Delirium by Lauren Oliver – review

book review delirium

To finish up my dystopian novels cycle, I’m going to talk about Delirium by Lauren Oliver. My first thoughts when reading this novel were that it wasn’t as good as the previous two I reviewed, Matched and Divergent. I read about 100 pages into Delirium and then put it down for a week, because I was a little burnt out on the whole dystopian scene.

When I picked it back up, I realized that it was actually just as good as the aforementioned novels, but the writing style was different. Delirium is a novel where “Love” is a disease called amor deliria nervosa (which used to be considered things like stress, heart disease, depression, insomnia, etc.), and society has found a way to cure it. They never explain exactly what the cure is, but it sounds like it’s some kind of lobotomy. It’s dangerous and can kill someone if it goes wrong, but usually the procedure rids a person of any inflammatory emotions so they just kind of glide through life in an apathetic, obedient kind of way. Children get their “cures” around the time that they finish school, and from there, they are paired with someone whom they will marry. They will have children if the government tells them to, or they won’t, but it doesn’t really matter to them, because they don’t care. They don’t love the person they marry, they don’t care what kind of work they do, they don’t have any really passions or hobbies, though they go through the motions of having them, and on some occasions, they actually kill their children because they can’t be bothered with them.

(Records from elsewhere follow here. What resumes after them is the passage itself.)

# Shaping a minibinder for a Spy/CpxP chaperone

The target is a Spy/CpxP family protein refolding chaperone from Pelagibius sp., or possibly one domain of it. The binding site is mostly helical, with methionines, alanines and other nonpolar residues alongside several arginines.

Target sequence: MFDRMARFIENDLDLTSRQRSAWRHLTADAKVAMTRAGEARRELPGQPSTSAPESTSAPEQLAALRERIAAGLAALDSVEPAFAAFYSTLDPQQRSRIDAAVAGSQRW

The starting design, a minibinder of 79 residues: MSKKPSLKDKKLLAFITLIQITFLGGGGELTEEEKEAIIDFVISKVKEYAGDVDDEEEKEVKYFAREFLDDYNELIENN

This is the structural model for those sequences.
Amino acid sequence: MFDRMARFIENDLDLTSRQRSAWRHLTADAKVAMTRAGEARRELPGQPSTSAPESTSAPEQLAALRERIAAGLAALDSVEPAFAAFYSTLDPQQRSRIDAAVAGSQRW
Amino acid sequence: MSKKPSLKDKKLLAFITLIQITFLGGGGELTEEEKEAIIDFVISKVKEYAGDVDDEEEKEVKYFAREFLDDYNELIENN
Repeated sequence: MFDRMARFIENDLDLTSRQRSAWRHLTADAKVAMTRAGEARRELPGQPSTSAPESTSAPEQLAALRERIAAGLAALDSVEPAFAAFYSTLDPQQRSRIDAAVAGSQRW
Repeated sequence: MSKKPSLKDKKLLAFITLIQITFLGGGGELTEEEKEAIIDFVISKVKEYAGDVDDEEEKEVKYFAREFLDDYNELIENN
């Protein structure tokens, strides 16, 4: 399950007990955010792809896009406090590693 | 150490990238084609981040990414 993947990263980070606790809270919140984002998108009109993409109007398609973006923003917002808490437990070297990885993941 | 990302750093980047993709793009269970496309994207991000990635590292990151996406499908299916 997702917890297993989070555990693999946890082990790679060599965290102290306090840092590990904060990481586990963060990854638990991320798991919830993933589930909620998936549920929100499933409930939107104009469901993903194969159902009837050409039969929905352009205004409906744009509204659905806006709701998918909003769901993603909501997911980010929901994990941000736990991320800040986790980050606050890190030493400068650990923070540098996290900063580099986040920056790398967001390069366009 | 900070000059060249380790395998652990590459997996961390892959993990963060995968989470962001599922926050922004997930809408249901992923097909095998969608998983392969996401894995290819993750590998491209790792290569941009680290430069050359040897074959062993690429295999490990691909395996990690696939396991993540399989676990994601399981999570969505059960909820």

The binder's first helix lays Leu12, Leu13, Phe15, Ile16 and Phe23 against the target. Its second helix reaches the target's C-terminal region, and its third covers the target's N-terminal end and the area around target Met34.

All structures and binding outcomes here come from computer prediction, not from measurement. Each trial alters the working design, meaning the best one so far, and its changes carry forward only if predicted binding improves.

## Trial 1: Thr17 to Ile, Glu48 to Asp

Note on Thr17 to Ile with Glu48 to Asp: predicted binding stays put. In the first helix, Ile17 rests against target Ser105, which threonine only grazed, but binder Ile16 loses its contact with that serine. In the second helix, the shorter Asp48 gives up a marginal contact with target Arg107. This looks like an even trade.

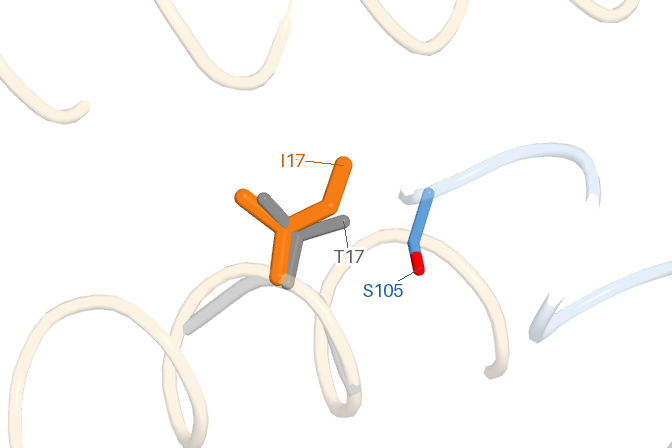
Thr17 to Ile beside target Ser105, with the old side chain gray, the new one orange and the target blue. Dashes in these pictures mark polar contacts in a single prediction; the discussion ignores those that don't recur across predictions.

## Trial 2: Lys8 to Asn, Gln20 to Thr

It sounds like a pretty awful existence, right? Not so for Lena. She is counting down the days (95 at the start of the novel) until her procedure. Once she has the procedure, she’ll be safe from deliria, and she won’t ever have to worry about it. Lena’s mother suffered from deliria that couldn’t be cured, and it has haunted Lena since she was a young girl. She wants nothing more than to have the cure and be safe for the rest of her life. That is, until she becomes diseased herself….

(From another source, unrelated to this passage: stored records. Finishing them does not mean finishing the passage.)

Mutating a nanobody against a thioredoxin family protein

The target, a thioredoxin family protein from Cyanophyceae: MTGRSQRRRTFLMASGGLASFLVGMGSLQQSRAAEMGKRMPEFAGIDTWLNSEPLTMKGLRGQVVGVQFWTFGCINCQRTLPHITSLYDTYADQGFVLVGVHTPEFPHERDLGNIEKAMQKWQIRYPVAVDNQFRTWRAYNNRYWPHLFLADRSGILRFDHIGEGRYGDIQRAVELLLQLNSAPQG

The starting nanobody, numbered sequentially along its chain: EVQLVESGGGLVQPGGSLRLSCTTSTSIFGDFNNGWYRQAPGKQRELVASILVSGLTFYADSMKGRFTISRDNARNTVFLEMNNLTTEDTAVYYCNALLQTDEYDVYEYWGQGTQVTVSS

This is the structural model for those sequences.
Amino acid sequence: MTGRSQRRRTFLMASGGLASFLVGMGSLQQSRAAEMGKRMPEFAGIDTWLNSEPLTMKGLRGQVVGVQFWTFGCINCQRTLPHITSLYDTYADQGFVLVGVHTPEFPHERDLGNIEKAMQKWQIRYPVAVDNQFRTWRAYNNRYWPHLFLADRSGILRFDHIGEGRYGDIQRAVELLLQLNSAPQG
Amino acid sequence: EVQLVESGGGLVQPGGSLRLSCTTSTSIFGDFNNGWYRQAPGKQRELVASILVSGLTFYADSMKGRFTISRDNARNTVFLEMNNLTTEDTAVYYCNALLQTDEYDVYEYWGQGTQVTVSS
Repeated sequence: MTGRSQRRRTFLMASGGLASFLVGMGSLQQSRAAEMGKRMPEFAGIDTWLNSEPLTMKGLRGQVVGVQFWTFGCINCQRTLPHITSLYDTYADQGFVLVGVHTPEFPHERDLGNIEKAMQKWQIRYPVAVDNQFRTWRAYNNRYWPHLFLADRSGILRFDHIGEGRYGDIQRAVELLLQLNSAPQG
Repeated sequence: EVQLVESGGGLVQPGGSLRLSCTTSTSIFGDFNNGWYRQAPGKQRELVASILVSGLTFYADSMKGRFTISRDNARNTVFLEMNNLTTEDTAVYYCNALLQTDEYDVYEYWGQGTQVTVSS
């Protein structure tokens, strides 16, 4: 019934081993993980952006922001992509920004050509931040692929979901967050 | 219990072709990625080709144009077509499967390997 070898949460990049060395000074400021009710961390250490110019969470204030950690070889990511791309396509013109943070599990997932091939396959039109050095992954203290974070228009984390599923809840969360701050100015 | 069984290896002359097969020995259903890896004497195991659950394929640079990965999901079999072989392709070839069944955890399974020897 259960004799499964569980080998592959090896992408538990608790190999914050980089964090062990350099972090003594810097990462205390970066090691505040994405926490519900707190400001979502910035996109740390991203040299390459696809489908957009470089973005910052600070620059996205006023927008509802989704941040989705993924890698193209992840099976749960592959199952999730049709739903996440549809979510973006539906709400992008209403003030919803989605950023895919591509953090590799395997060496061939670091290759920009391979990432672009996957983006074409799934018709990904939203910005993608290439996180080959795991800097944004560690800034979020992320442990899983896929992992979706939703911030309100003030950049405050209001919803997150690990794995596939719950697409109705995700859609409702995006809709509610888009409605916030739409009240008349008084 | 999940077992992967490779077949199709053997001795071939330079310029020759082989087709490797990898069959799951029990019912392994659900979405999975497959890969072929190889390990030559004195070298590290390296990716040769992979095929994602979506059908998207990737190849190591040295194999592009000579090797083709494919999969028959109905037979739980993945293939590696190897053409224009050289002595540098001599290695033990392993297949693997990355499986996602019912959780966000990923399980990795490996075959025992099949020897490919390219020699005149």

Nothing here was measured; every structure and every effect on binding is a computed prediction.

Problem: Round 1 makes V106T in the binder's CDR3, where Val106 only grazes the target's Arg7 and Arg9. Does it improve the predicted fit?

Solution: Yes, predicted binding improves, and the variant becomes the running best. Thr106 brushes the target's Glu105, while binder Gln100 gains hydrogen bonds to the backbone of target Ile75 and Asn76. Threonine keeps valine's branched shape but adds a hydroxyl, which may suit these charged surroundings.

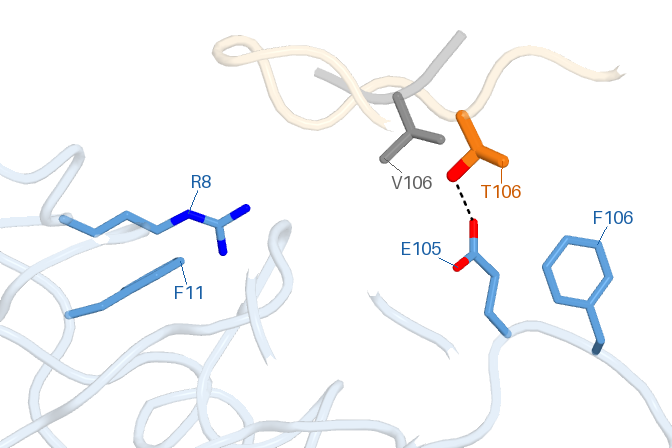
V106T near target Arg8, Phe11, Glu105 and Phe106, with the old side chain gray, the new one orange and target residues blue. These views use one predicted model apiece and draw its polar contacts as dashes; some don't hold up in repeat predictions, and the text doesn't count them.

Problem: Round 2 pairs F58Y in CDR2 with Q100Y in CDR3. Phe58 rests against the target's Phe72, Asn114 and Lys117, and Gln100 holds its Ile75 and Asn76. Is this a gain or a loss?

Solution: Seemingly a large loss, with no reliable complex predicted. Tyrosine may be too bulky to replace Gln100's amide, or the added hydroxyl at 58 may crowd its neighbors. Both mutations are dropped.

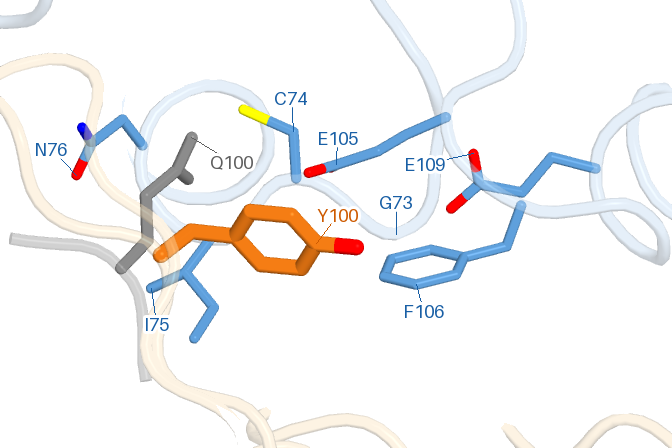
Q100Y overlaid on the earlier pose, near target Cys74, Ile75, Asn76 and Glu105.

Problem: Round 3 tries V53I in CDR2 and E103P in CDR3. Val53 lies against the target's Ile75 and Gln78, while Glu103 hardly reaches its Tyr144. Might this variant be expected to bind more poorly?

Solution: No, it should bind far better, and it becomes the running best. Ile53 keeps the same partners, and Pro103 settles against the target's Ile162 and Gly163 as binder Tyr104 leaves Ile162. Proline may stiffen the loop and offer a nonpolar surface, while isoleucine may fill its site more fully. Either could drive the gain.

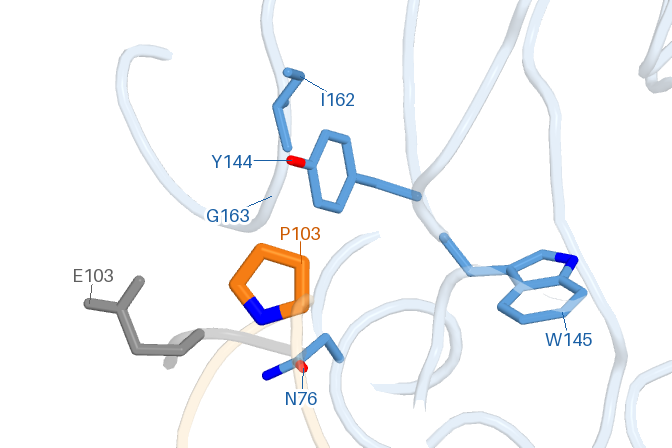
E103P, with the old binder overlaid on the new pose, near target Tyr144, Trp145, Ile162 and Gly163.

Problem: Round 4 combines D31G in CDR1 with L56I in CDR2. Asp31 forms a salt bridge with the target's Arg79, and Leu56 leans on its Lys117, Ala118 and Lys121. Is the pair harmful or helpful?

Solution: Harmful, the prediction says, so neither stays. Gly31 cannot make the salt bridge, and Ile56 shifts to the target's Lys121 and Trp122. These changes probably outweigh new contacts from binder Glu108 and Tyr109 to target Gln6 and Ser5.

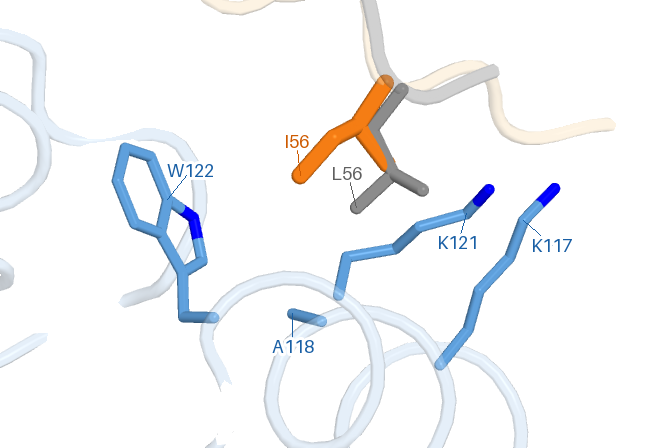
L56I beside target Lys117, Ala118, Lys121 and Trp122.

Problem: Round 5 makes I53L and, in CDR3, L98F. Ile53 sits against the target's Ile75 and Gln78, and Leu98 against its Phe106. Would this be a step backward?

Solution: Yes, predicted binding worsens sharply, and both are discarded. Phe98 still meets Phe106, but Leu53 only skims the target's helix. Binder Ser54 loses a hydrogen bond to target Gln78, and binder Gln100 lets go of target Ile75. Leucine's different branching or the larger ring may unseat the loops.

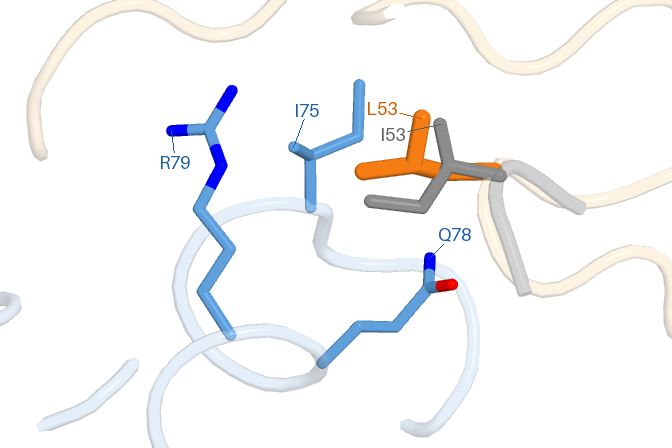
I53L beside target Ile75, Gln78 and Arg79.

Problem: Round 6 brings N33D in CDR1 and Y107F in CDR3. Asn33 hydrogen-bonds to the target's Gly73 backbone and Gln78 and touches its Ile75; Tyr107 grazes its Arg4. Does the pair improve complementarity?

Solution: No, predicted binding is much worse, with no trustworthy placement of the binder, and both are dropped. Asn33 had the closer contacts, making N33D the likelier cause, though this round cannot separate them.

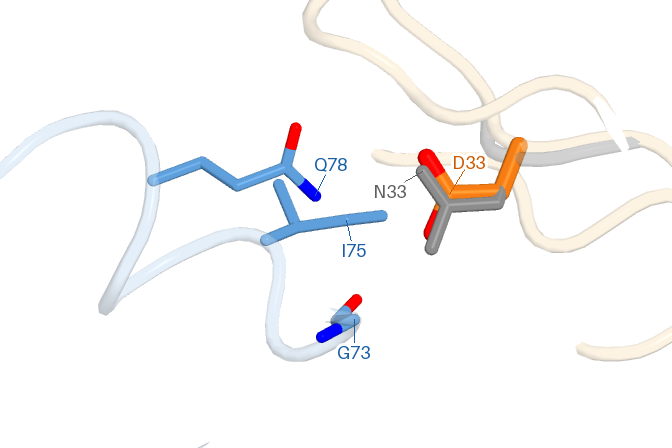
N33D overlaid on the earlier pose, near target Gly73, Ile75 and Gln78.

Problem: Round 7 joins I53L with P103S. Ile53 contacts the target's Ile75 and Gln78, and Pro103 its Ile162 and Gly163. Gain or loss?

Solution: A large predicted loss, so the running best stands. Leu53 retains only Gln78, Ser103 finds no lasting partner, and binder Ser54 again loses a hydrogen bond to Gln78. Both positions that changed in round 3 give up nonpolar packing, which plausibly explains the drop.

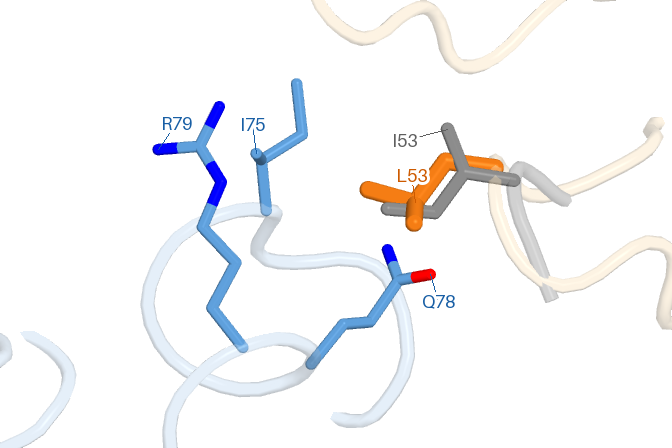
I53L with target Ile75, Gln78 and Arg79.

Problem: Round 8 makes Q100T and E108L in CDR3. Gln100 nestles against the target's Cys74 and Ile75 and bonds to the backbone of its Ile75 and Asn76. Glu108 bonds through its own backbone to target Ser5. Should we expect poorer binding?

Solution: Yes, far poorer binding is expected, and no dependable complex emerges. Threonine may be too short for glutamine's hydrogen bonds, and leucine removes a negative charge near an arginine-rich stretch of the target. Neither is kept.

There are a couple of things that I really enjoyed about this novel. First, Oliver writes this novel with description that is so vivid it actually is gross. At one point, Lena describes the heat in Portland as creeping through the streets of Portland, festering in the dumpsters and making the city smell like a giant armpit. These sorts of descriptions made me feel like I was actually right there, sweating along with her. It was disgusting, but real, which was perfect in setting the mood of a dystopia. Also, Lena doesn’t become infected immediately. She doesn’t fall in love right away, as is the way with a lot of young adult literature. She meets her love interest, but keeps her distance, and it’s a while before she gives in and really starts breaking the rules.

This book is written a little more realistically than some of the others I’ve read. People get hurt, and the government in this particular novel seems pretty nasty as Lena gets a closer look at them. I tend to enjoy a book that follows a more realistic course of events.

My favorite thing about this book is how Oliver starts every chapter. She has taken all kinds of lore and nursery rhymes and turned them into “cautionary tales” about delira. One of the chapter starts with the story of Adam and Eve in the garden, and it says that humans first became infected with love when Even bit the apple. In another, it shows Romeo and Juliet as a tale to warn against the affects that deliria can have on the young, uncureds. I really enjoyed these little snippets, especially the ones from The Book of Shhh, which I took to be some kind of bible warning against deliria.

If you like this kind of novel, or have read the last few I have reviewed, you will probably enjoy Delirium. It’s less flowery than Matched, but just as vivid. My only real issue with this book was the ending. It ended pretty well, to be honest, and I’m looking forward to reading the next book, but at the very end of the book, Oliver adds a three-paragraph narrative summary of Lena’s struggle, and it’s out of place. I would have much preferred she leave these last paragraphs out of the book and end it with the action scene prior. But that’s a small quibble, and I’ll definitely be reading Pandemonium, the next in this series, when it comes out!